Pax appears to be weighing if he can simply blurt out our plans to boost the Hope Diamond and avenge her client in the process. He opts against it: “I can offer you job security and safety.” His magnetism is wavering in the presence of this peacock.
“Pax, I’ve told you: I see anywhere between four and eleven clients a day. Three-quarters of them are women, so of very little danger to me.” Mlle DuBois clucks. “Such needy characters, most women.” Her eyes dart to me and back to Pax.
My eyes narrow at her.
“What about the other quarter of your customers, mademoiselle?” Pax asks. His smile positively shines at her. “Surely the other twenty-five percent aren’t all perfect gentlemen around the likes of you?”
The likes of her? I glance at Nirav, who cups his chin and looks at her like she’s made of spun sugar.
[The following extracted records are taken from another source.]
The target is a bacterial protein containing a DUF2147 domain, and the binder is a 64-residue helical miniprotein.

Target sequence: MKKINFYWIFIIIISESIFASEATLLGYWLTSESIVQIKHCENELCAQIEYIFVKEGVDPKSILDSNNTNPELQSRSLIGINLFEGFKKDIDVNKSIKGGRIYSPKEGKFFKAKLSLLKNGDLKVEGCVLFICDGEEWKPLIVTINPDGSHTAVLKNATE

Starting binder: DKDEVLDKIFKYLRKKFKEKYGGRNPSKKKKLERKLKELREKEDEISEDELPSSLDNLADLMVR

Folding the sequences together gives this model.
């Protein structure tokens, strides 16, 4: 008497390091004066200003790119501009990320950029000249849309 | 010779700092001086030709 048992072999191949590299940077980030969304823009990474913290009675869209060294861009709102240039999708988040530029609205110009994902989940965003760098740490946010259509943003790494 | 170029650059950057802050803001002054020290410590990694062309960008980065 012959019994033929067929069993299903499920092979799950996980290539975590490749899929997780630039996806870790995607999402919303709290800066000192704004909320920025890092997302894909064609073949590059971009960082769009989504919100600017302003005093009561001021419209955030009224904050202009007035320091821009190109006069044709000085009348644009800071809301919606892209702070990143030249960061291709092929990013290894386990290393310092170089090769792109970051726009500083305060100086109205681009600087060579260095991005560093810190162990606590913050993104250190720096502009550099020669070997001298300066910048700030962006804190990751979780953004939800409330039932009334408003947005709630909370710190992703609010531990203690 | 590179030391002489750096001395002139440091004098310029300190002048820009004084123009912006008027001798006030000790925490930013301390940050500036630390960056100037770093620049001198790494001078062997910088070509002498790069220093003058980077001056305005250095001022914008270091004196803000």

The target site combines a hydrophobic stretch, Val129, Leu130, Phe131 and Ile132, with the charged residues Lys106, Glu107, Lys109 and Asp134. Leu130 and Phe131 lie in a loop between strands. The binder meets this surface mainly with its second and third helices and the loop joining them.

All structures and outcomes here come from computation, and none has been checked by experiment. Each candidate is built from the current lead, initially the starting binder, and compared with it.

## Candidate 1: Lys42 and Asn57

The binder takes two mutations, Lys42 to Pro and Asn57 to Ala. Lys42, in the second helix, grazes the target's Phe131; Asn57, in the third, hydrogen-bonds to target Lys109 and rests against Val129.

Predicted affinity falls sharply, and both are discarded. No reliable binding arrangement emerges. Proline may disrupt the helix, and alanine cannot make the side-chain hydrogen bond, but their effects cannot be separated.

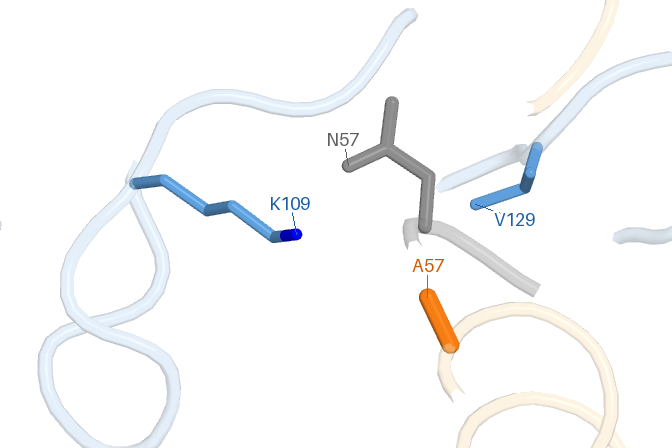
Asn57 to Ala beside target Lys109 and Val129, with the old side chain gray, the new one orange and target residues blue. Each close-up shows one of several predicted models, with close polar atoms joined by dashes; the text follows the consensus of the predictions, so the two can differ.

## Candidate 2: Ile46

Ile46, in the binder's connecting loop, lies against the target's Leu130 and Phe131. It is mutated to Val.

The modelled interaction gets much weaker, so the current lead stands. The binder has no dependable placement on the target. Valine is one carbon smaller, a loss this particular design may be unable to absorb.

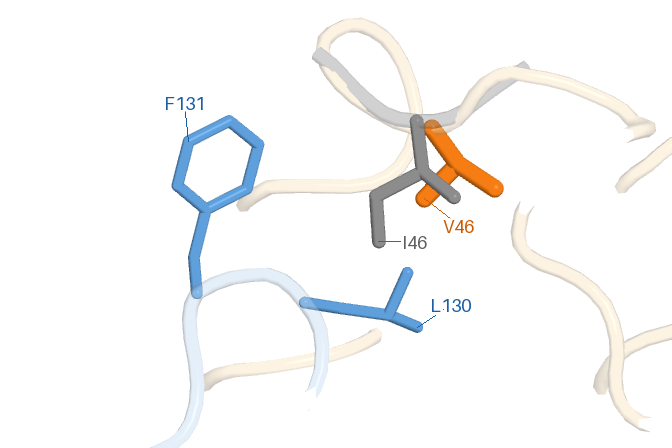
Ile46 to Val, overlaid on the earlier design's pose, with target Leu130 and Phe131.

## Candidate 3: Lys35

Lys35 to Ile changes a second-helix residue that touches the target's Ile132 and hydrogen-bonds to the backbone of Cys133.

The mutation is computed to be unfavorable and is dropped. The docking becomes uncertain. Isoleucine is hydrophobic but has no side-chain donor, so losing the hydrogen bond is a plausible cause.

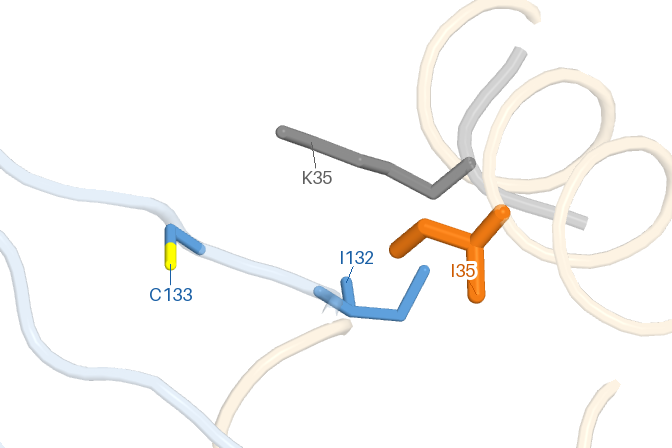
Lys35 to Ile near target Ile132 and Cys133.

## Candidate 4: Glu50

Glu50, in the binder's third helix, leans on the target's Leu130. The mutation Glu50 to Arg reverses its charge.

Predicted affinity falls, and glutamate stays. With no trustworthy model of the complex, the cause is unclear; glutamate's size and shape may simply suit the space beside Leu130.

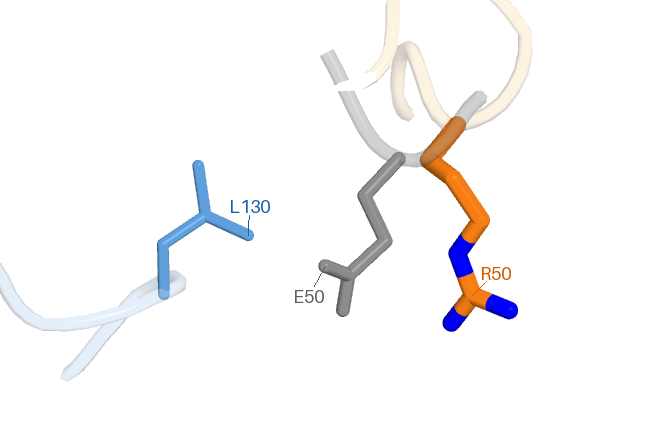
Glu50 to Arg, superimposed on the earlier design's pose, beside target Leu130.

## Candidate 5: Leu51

Kiyoko isn’t even listening to this conversation; she paces the edge of the room, examining knickknacks and artifacts.
“Aren’t you a charmer?” Mlle DuBois coos. “But indeed. There are easier ways to make a buck than to expose others’ secrets. Not many folks are willing to take the chance of being run clean through with a pitchfork.”
Truth.
“Won’t you please join us?”
“I’m not easy, Monsieur Princip.”
“That’s clear to see.”
Mlle DuBois tosses her head back and laughs, her throaty chuckle rattling my nerves. She takes a drag off her cigarette and spins, sashaying down the hallway.
“I am not a no,” she says over her shoulder. Her deep voice crawls back down the hall to Pax: “I am more interested, now that you have assembled your little team. But if you want me, you’ll chase me.”
I am one of Pax’slittle team? This woman makes me itchy in my own skin. I stand. “Let’s go.”
Pax blinks back the spell he’s been placed under. “I haven’t yet won.”
“I was wrong. We don’t need her,” I lie. We do.
“She doesn’t have a pet,” Kiyoko adds. “Bad sign.”
Pax sets his jaw. He hiss-whispers the next part: “She knows Blanck. She’s our ticket in.” Now he’s the one convincing us. That woman does indeed have powers of some kind.
“She shouldn’t be on the list,” I say. “Stead’s telegram? She shouldn’t be on it.” And then, I don’t know what comes over me, but I become quite petty: “I think she’s a fake.” I wince even as the words leave my lips. Me, calling someone else a fake.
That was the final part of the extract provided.